**YOUR GOAL:** Pick out and copy every line below that has the word "overlaid".

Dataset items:
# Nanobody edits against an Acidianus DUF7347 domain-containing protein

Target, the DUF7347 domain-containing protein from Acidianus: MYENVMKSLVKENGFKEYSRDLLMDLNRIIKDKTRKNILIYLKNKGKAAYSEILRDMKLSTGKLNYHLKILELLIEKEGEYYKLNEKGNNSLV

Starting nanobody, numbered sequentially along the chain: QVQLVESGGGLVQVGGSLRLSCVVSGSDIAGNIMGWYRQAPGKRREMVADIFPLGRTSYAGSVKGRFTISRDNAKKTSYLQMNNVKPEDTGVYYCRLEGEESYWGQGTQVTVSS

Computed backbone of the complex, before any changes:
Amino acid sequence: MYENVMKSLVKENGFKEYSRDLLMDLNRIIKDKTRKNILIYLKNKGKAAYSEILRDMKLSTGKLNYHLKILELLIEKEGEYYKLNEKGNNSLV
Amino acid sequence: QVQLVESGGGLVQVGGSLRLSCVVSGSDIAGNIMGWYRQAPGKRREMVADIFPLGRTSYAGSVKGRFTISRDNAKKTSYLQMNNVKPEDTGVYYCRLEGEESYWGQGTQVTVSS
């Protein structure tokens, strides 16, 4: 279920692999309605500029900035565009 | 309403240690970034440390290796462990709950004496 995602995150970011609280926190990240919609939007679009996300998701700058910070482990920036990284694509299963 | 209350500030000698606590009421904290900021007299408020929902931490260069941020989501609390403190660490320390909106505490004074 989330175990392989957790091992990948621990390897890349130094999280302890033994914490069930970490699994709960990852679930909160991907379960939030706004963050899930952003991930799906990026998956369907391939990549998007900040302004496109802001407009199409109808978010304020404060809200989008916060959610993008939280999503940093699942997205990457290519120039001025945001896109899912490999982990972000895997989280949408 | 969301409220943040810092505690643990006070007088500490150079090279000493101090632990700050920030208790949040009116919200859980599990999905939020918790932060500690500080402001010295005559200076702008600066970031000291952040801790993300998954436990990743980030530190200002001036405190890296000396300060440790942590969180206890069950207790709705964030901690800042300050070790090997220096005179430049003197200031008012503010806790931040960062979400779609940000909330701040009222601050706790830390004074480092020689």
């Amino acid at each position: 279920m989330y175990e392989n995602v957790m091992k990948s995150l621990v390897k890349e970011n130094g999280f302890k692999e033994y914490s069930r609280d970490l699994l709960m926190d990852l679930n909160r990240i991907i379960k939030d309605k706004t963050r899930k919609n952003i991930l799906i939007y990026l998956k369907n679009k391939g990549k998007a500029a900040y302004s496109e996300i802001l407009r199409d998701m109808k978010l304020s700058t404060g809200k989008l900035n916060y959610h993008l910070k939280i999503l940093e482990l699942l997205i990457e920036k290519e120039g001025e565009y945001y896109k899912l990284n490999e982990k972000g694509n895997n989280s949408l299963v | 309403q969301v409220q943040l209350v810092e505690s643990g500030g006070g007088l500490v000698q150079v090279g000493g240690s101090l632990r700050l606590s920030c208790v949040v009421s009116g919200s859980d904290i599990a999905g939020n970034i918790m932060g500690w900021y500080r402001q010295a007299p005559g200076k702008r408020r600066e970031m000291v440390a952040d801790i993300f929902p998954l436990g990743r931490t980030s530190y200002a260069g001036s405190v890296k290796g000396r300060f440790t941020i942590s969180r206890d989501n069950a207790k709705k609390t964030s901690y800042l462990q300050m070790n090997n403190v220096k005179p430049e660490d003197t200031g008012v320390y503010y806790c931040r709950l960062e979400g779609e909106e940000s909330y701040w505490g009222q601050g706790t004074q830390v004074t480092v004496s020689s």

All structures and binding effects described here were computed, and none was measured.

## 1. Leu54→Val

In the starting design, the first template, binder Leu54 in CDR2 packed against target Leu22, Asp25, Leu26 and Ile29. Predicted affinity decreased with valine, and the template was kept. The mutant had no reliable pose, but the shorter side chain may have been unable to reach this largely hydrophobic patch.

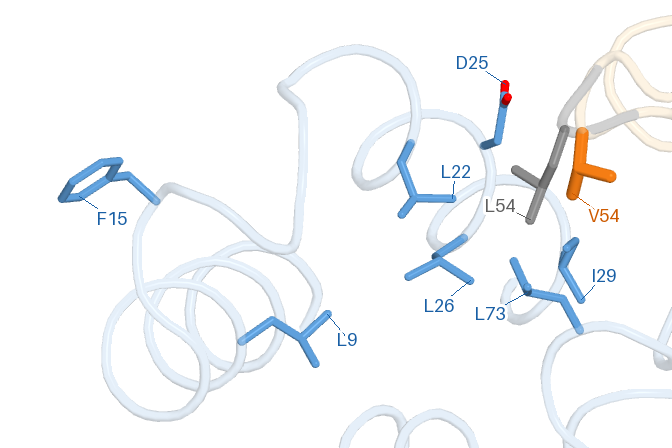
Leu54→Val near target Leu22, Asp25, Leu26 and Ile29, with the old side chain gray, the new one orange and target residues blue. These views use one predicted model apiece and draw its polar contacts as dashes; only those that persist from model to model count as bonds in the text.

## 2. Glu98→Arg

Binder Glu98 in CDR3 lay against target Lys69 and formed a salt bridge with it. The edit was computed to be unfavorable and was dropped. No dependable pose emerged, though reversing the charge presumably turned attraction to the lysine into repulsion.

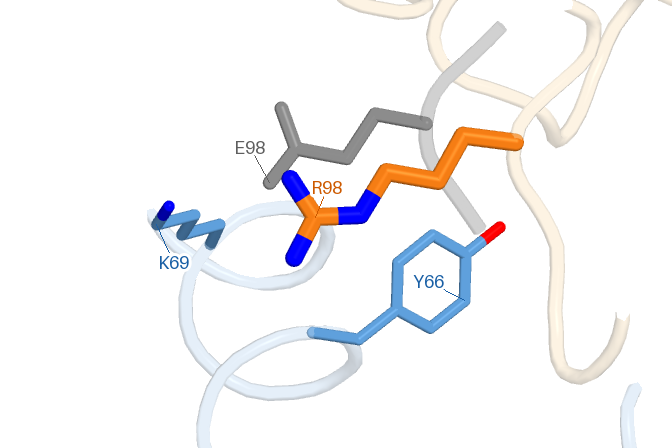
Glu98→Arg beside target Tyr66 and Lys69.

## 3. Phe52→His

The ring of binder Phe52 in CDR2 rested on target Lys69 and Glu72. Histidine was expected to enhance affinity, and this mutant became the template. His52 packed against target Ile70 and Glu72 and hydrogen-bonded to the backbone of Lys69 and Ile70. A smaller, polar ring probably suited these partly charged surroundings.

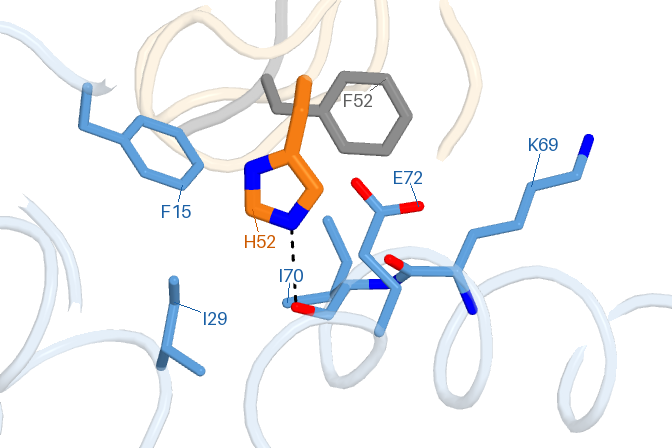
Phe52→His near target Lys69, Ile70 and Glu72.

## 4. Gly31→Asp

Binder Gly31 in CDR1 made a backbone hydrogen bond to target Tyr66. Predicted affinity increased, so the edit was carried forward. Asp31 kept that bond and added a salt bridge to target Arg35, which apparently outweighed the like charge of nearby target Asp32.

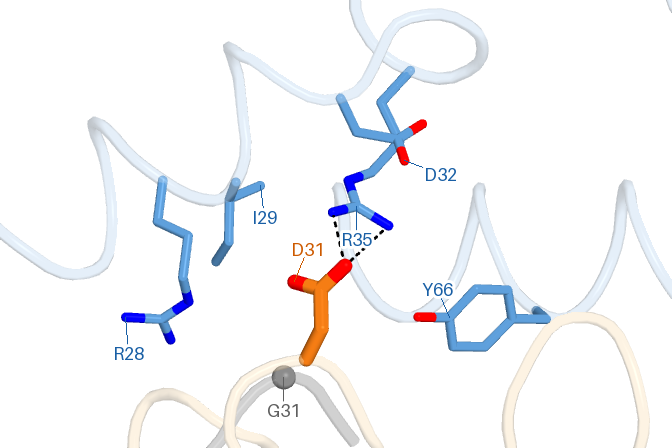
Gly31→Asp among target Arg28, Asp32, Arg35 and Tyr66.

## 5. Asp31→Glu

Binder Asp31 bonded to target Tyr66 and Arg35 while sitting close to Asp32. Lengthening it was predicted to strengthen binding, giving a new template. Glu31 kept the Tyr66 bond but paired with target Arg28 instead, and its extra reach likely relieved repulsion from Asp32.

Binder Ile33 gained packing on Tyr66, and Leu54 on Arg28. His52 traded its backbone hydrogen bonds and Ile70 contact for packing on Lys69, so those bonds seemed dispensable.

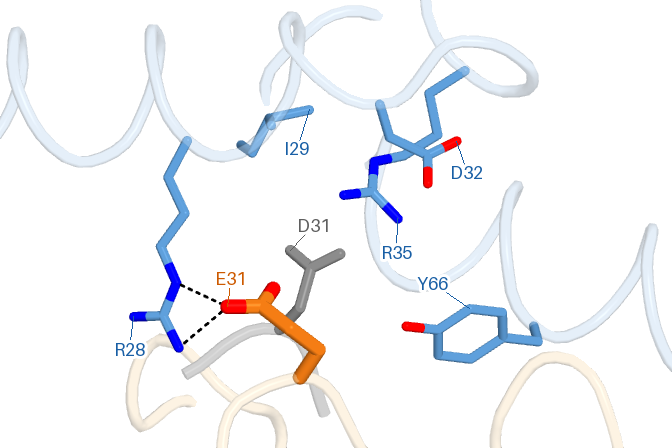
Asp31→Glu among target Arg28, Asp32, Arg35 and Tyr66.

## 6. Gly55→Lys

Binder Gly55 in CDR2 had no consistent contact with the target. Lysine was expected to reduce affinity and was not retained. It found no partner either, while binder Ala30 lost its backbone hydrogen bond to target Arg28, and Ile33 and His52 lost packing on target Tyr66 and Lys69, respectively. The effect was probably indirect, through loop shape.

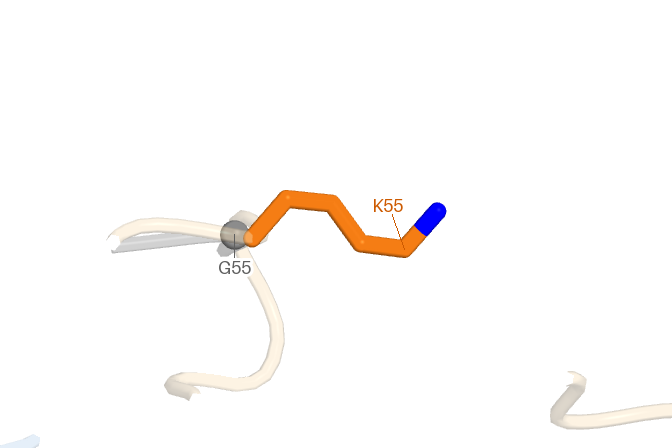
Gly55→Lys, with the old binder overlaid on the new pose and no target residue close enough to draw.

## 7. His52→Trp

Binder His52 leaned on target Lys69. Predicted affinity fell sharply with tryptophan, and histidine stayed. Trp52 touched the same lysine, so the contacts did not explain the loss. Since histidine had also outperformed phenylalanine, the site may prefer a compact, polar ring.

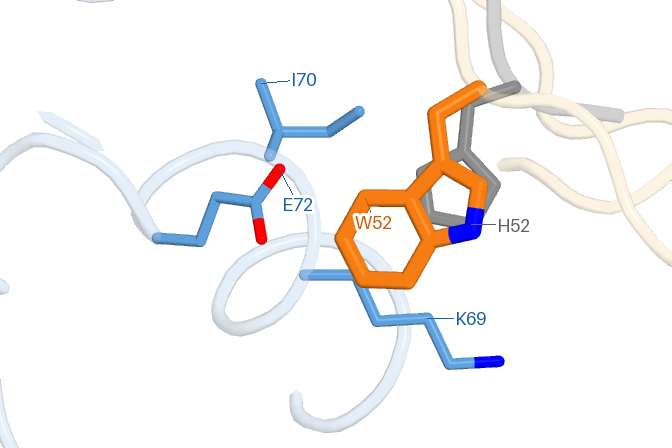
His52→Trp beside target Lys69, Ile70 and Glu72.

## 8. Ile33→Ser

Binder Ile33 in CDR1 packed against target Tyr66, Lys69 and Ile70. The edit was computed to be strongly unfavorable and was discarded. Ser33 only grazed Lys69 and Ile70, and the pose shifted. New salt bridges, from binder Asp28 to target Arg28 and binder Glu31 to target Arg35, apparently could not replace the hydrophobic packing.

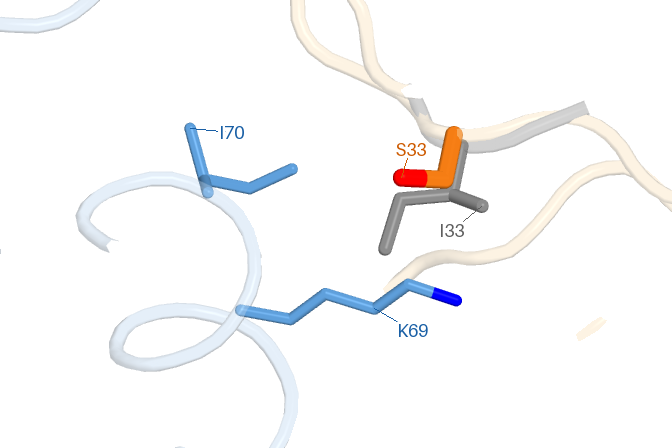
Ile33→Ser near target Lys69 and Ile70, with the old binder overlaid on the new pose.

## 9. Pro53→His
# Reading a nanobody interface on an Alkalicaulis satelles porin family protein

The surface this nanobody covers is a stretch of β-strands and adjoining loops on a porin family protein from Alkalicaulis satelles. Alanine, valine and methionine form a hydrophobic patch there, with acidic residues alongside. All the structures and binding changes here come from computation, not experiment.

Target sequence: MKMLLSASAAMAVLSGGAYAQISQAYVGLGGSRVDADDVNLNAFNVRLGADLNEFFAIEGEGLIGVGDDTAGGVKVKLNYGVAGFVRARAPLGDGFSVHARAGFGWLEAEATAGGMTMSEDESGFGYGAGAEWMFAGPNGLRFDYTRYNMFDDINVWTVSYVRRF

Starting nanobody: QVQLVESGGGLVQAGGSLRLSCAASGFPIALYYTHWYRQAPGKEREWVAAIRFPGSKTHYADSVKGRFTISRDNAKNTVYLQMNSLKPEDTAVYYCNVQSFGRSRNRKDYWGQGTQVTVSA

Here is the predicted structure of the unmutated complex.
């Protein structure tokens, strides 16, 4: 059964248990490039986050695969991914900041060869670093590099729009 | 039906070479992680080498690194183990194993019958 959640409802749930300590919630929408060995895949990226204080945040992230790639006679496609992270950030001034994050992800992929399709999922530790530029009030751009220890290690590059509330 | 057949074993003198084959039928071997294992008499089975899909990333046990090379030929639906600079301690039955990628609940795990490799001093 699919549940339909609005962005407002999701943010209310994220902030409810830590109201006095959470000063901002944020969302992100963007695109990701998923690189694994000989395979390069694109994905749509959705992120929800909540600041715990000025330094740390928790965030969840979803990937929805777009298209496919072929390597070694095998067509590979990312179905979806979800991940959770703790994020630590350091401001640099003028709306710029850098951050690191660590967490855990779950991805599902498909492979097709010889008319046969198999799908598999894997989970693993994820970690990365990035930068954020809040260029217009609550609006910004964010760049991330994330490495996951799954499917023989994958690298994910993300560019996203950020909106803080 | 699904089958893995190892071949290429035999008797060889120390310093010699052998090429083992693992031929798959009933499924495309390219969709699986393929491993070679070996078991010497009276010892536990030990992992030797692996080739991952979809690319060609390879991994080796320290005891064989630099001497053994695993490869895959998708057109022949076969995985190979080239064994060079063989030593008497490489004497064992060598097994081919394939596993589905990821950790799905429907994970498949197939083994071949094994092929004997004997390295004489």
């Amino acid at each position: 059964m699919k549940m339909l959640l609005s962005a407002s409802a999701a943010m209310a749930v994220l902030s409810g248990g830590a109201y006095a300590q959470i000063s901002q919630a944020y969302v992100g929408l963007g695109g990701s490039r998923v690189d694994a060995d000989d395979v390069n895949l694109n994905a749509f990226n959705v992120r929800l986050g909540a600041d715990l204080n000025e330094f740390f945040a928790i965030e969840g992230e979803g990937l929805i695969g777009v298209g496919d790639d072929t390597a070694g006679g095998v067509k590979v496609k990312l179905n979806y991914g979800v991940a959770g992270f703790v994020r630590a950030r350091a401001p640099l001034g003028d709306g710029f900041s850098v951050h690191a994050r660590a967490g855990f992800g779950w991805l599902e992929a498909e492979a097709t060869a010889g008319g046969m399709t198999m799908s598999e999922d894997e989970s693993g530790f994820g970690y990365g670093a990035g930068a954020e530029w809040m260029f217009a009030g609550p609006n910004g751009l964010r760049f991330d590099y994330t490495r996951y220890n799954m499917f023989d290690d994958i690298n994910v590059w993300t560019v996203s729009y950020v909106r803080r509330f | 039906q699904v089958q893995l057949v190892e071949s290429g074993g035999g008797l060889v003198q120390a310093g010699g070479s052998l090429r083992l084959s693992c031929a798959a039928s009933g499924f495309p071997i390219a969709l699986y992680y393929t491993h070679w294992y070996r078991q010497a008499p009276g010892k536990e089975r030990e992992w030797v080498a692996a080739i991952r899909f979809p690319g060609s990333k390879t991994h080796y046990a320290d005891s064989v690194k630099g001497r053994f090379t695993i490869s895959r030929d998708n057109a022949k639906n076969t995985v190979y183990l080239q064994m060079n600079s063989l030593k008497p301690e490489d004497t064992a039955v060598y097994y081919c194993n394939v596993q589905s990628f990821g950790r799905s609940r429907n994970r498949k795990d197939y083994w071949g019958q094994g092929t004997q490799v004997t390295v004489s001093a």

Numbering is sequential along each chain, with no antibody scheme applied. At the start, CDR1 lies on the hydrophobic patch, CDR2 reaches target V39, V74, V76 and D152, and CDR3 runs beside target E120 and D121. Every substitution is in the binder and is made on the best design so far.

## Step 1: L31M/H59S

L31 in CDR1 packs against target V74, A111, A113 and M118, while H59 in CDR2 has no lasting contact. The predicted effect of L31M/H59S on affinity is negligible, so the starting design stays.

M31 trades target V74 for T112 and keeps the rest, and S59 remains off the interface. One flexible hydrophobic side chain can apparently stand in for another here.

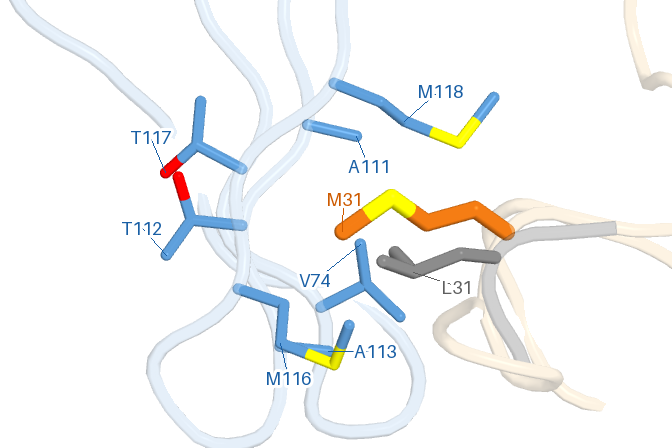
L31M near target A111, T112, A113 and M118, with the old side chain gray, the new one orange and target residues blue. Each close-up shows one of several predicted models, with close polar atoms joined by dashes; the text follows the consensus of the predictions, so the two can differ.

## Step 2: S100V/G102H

**SOLUTION:**
Gly55→Lys, with the old binder overlaid on the new pose and no target residue close enough to draw.
Ile33→Ser near target Lys69 and Ile70, with the old binder overlaid on the new pose.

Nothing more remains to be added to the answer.